Já Manuel Faustino escondeu-se no Engenho onde sua genitora era cativa, mas foi preso, em 14 de setembro, com a colaboração do religioso proprietário.
Dezenas de aprisionamentos, inclusive o de João de Deus, tiveram início em 26 de agosto, dia seguinte à reunião do Dique. Ele, a mulher (Luíza) e os cinco filhos, o maior com oito anos, foram levados para a Cadeia da Relação, situada no subsolo da Câmara Municipal de Salvador. O Desembargador Francisco Sabino Álvares da Costa Pinto determinou a entrega das crianças aos parentes, no entanto a esposa ficou retida por mais de um mês. Com o insurgente, apreendeu-se certa quantidade de pólvora. No início, fingiu demência, porém, examinado pelos médicos, estes concluíram pela sua higidez mental. Somente, a 11 de setembro, admitiria a participação no Movimento.

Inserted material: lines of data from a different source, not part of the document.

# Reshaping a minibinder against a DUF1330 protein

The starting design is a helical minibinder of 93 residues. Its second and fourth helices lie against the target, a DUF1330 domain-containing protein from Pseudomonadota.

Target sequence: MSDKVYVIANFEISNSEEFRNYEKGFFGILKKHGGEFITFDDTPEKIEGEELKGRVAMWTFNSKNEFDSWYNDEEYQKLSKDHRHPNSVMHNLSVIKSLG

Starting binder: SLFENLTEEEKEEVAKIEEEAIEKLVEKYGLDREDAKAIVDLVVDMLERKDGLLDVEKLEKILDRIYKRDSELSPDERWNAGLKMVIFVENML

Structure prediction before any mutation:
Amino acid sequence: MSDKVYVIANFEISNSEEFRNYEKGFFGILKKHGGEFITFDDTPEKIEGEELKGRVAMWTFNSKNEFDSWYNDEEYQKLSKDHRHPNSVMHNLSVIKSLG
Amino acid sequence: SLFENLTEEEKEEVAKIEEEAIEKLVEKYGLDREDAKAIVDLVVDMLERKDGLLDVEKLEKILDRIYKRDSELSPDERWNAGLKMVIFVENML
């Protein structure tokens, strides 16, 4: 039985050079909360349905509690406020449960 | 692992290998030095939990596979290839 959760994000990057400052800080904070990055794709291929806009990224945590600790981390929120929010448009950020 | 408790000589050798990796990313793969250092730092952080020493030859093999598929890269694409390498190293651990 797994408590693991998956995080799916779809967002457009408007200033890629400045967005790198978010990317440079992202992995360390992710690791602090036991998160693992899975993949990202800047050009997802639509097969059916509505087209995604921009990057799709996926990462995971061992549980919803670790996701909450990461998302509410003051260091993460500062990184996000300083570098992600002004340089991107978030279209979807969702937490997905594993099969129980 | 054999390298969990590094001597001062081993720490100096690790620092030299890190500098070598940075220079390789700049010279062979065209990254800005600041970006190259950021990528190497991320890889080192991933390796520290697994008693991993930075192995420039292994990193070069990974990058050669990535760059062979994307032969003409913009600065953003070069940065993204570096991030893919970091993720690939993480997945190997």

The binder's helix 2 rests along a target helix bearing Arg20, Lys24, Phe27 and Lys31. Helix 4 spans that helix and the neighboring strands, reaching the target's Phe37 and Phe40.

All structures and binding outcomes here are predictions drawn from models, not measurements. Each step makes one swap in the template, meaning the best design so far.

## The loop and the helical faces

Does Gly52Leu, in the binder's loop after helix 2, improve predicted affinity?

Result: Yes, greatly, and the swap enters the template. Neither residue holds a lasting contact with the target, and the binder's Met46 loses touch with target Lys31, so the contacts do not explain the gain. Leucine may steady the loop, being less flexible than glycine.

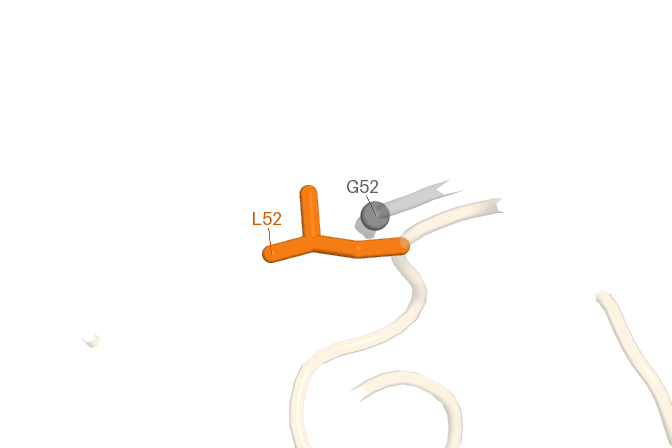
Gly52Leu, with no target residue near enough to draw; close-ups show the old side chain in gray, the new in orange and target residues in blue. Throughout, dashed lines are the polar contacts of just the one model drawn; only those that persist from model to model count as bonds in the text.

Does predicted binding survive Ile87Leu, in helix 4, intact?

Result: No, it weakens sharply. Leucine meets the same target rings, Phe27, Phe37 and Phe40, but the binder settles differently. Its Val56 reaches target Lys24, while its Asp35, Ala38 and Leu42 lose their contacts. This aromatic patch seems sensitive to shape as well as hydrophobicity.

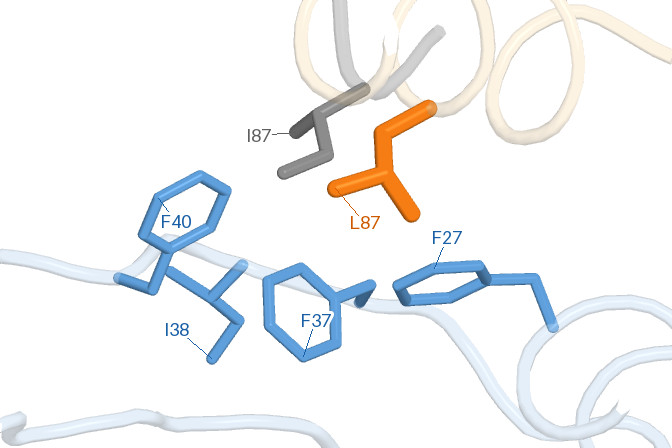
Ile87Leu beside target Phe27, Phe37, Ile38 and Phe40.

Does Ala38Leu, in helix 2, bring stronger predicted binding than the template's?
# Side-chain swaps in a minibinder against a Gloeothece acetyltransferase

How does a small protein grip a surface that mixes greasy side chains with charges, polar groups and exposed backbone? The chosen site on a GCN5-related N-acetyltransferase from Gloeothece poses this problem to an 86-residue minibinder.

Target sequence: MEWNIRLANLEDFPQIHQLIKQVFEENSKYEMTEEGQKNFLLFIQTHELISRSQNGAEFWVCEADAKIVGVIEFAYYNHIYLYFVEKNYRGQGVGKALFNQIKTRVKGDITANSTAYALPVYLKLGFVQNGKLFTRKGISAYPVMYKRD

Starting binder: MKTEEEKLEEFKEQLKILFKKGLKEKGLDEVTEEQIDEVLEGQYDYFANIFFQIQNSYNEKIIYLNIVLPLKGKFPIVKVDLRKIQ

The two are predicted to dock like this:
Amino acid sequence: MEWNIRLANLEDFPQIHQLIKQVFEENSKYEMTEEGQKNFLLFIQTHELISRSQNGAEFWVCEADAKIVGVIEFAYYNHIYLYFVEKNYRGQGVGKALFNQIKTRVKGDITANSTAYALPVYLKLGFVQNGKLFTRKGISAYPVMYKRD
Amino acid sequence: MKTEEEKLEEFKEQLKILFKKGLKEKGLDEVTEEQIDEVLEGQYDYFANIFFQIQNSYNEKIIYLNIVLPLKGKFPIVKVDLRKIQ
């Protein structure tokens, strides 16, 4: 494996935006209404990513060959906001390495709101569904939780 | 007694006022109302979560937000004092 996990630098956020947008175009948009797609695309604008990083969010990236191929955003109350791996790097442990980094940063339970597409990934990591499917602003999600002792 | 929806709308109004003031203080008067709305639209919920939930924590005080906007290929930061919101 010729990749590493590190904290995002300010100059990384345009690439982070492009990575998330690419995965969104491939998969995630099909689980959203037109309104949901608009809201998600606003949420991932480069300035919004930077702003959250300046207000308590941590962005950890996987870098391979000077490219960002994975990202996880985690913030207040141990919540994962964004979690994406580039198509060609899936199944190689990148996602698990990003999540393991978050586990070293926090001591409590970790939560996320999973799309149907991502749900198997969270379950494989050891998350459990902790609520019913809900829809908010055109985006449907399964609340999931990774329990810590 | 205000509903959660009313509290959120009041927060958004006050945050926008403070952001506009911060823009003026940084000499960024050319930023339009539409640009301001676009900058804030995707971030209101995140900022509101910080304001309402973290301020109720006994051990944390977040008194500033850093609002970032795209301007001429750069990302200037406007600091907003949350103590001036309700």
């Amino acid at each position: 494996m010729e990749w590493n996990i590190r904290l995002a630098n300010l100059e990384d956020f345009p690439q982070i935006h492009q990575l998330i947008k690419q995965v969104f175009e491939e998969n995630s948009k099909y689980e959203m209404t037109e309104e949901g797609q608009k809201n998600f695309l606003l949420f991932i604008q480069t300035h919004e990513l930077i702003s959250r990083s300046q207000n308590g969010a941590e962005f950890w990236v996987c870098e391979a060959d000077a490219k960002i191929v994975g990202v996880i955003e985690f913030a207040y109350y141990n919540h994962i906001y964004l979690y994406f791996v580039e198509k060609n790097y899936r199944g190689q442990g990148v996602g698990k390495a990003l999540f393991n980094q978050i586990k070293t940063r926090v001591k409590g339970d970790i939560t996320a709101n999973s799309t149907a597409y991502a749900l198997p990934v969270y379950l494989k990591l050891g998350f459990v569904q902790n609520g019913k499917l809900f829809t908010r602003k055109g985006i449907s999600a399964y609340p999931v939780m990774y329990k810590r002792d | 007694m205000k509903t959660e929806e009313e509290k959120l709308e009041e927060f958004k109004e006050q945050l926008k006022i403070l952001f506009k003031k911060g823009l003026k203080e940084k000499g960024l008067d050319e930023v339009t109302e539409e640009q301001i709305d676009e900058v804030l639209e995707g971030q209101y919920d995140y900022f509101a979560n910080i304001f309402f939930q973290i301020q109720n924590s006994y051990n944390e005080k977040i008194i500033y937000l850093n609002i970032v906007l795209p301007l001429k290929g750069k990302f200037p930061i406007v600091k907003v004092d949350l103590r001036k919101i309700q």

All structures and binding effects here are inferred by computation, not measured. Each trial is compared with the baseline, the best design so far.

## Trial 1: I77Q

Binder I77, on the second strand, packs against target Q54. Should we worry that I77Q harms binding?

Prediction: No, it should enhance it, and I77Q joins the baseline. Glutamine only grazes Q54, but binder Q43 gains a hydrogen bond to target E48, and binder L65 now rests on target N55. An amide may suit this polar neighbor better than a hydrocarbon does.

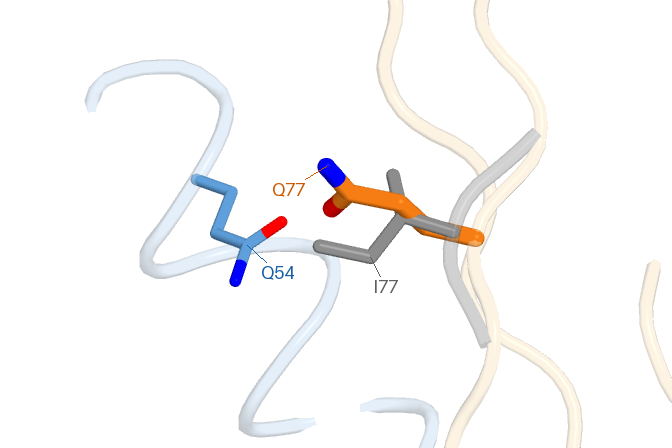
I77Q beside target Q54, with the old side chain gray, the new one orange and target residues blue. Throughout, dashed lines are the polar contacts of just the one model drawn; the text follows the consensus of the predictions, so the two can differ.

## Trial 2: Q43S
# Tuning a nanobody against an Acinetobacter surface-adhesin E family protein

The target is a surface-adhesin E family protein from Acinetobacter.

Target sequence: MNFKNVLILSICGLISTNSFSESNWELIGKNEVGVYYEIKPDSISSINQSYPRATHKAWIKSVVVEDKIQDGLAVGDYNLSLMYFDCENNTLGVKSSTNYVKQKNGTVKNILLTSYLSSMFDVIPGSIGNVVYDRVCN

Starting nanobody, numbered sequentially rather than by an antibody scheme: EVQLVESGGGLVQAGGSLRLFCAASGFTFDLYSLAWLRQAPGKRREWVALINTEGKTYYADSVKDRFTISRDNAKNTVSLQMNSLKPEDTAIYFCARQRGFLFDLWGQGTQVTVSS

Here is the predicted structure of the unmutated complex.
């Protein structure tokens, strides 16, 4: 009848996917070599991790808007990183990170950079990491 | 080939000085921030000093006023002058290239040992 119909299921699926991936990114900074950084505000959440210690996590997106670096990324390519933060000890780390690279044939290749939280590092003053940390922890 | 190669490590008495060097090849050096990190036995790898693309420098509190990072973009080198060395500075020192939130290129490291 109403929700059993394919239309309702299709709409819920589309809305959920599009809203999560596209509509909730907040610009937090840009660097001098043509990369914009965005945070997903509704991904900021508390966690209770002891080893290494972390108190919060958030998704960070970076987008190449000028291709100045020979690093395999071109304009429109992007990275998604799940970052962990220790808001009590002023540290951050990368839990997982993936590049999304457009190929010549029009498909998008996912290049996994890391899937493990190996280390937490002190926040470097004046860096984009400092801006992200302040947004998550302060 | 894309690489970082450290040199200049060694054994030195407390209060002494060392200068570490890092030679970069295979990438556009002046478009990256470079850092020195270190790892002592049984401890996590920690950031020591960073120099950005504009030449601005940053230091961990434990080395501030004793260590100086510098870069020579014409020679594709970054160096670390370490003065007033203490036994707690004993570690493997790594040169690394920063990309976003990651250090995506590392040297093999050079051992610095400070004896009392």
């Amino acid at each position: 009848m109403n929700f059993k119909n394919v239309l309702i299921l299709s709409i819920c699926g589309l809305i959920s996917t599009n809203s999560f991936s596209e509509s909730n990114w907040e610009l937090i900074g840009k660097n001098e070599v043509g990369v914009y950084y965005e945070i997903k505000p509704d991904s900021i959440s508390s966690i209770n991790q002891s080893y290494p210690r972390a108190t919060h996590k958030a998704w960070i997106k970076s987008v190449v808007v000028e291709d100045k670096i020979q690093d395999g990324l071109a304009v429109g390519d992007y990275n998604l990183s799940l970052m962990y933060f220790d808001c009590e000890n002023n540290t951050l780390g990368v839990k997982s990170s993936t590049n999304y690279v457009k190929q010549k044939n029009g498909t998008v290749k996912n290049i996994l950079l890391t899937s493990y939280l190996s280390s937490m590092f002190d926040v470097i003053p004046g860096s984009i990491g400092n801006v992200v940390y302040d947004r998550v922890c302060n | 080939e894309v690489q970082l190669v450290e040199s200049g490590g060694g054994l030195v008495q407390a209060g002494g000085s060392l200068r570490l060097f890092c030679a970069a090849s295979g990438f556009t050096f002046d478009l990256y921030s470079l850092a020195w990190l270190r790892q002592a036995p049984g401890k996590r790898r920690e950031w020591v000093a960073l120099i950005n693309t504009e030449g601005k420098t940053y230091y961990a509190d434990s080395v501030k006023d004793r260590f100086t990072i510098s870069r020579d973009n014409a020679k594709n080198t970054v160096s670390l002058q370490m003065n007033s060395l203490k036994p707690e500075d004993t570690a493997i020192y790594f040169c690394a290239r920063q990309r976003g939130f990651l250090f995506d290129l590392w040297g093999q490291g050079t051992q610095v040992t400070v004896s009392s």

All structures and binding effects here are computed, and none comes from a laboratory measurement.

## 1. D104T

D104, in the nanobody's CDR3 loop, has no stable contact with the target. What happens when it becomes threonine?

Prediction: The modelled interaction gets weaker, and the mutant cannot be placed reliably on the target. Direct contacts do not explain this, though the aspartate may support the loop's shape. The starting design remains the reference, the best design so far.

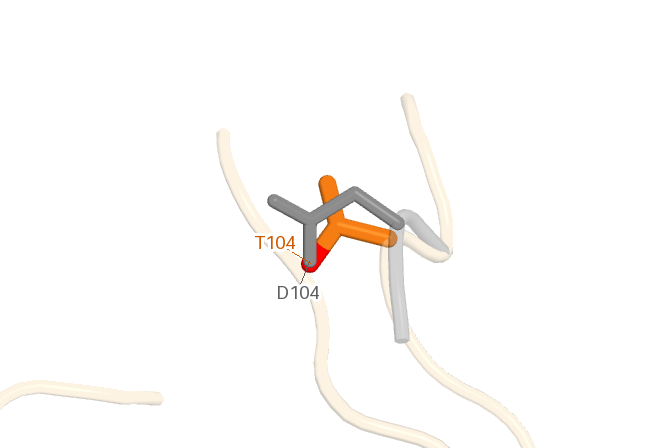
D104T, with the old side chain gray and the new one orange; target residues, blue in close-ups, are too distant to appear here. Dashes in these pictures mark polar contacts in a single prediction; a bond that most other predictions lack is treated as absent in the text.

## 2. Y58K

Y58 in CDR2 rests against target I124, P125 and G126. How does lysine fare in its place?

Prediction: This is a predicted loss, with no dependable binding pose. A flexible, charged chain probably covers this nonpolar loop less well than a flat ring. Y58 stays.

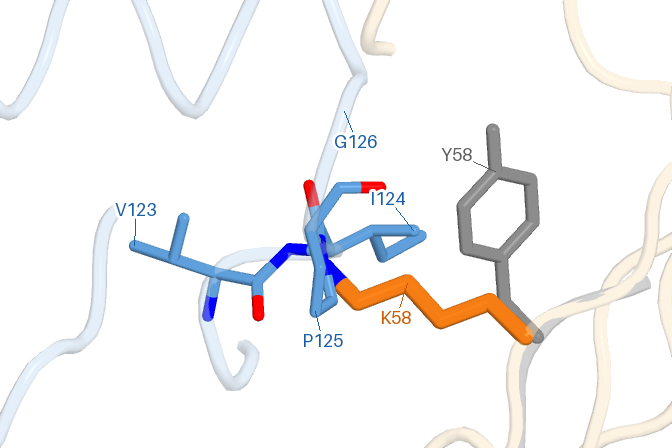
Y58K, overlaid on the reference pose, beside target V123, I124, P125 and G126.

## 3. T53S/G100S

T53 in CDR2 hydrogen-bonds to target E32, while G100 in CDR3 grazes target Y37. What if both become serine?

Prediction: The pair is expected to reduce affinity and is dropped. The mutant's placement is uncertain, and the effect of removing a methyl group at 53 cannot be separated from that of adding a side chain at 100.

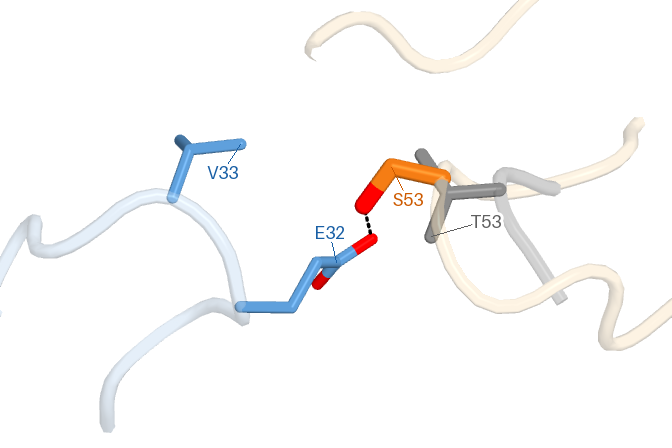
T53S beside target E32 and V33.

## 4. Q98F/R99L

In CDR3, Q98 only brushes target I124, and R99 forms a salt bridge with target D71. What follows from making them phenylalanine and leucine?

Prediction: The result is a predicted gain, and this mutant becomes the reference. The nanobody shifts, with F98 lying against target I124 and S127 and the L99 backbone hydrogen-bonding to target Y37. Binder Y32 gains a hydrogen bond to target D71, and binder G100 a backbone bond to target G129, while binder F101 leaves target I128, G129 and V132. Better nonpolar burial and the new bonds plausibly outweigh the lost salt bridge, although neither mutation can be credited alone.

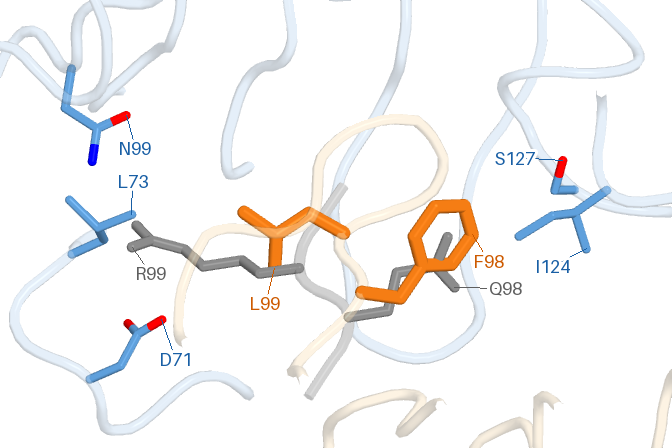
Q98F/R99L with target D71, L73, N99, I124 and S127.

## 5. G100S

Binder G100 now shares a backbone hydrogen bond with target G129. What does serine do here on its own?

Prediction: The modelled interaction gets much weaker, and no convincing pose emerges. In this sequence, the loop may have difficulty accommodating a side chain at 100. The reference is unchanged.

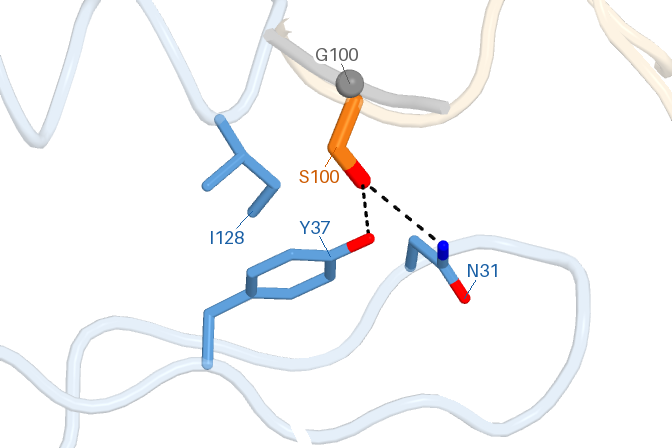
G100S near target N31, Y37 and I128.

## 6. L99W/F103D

Luis de França Pires foi o primeiro a confessar o envolvimento na Insurgência, no dia 29 de agosto. Irmão de Francisca, amante de Lucas Dantas, ele era escravo alfaiate de Maria Francisca da Conceição Aragão, madrinha de Manuel Faustino.
Em 30 de agosto, o Soldado Romão Pinheiro, que esteve na reunião do Dique, passou a ocupar um das celas (cubículos denominados “segredos”) da Cadeia do Tribunal.
O Tenente José Gomes de Oliveira Borges, um dos que acompanharam o Comandante Larcher, na sua estada em Salvador, ao ser interrogado a 06 de setembro, embora estivesse na Cadeia desde 26 de agosto, descreveu como os rebeldes se reconheciam: barba crescida até o meio do queixo; brinco na orelha; e búzio na corrente do relógio.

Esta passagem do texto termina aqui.